When I started, I felt I landed pretty squarely in the “normal” range of clutter, on the scale I made up. In my head. Based basically on my house not looking like either an episode of Hoarders or a minimalist magazine cover. 

So today, six weeks into my decluttering journey, when I went to put a few things away and realized they didn’t have an easy permanent home, I was frustrated at myself. And when I gathered up a few things in a tote to “deal with tomorrow,” I felt guilty and ashamed. Hadn’t I just learned the lesson of “do it now” yesterday?

When am I going to reach the point of everything having a home and automatically putting it there?

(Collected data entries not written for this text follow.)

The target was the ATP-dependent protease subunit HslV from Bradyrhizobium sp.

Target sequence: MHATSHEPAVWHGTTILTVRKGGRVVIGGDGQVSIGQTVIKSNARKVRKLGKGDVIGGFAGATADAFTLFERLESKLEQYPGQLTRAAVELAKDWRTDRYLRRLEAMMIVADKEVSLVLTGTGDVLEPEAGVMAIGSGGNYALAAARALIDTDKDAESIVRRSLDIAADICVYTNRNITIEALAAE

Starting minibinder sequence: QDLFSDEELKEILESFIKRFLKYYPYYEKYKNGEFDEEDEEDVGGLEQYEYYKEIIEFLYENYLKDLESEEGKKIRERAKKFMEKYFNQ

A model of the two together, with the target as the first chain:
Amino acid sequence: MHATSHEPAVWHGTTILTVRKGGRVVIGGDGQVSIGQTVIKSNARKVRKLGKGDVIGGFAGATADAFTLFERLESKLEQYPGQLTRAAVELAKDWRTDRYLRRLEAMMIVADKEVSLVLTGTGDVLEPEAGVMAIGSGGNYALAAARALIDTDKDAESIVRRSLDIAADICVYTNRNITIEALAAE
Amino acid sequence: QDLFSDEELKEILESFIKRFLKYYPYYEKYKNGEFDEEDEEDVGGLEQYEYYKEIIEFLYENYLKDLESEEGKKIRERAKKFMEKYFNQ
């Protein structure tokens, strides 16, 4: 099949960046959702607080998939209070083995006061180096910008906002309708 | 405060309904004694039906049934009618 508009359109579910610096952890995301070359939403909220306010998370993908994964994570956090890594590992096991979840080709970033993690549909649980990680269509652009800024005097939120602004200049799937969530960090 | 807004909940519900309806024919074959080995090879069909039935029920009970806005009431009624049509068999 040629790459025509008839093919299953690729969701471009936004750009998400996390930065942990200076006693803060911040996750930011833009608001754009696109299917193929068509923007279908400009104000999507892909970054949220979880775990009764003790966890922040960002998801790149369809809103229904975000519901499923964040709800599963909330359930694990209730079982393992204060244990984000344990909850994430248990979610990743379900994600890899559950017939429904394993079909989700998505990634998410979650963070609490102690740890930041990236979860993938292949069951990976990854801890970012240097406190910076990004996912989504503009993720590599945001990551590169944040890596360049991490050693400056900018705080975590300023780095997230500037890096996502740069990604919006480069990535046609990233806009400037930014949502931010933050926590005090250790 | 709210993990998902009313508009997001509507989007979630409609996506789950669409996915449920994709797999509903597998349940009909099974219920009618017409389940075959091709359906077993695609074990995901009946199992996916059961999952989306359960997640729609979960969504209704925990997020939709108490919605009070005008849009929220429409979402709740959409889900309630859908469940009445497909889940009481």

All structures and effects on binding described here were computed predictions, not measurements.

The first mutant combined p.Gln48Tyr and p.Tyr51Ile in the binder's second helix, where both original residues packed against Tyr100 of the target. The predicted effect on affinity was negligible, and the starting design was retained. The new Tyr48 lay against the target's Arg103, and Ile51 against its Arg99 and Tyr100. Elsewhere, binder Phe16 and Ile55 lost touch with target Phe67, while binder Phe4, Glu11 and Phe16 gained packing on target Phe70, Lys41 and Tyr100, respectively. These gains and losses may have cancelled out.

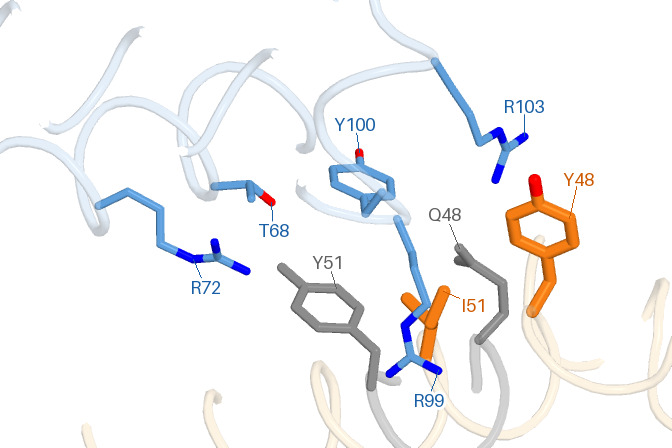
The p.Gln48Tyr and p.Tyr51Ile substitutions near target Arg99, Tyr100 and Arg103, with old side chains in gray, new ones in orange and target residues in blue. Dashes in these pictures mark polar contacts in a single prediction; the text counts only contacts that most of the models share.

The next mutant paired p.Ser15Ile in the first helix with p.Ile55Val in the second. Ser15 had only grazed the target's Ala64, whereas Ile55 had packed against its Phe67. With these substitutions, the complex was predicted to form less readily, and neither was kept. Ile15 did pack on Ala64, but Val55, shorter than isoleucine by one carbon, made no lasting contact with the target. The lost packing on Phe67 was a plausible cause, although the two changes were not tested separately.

Then I remembered two things. First, the “onion method.” Different people have different versions of what this means, but the concept always revolves around layers. Sometimes the layering is in a single decluttering session – like yesterday when Dana K. White’s method started with trash and the easy peasy stuff, then kept going through harder items.

Sometimes uncovering the layers happens over time.

A month ago,  I decluttered my reusable grocery bags. Today I went grocery shopping and realized, since I’m not stocking up on grocery items as heavily, I’m shopping for less, and therefore don’t need as many bags as I had narrowed it down to a few weeks ago.

I started with what I thought I needed, then was able to peel back more. 

The same thing is happening in the rest of my home. As I enjoy the benefits, see how I’m actually living, and build up my decision-making muscles, I’m often decluttering things as I come across them, and sometimes intentionally going back to spaces I know can function better with less. 

I also realized everything not yet having a place for everything and putting a few things in a tote for tomorrow is not failure. There’s grace in the process. After all, I have a whole other week before my self-imposed deadline. 😉

Image Contents: an image of Shrek saying, “Onions have layers, Ogres have layers. You get it? We both have layers!” Because I can’t talk about onions having layers with Shrek and Donkey busting into my head.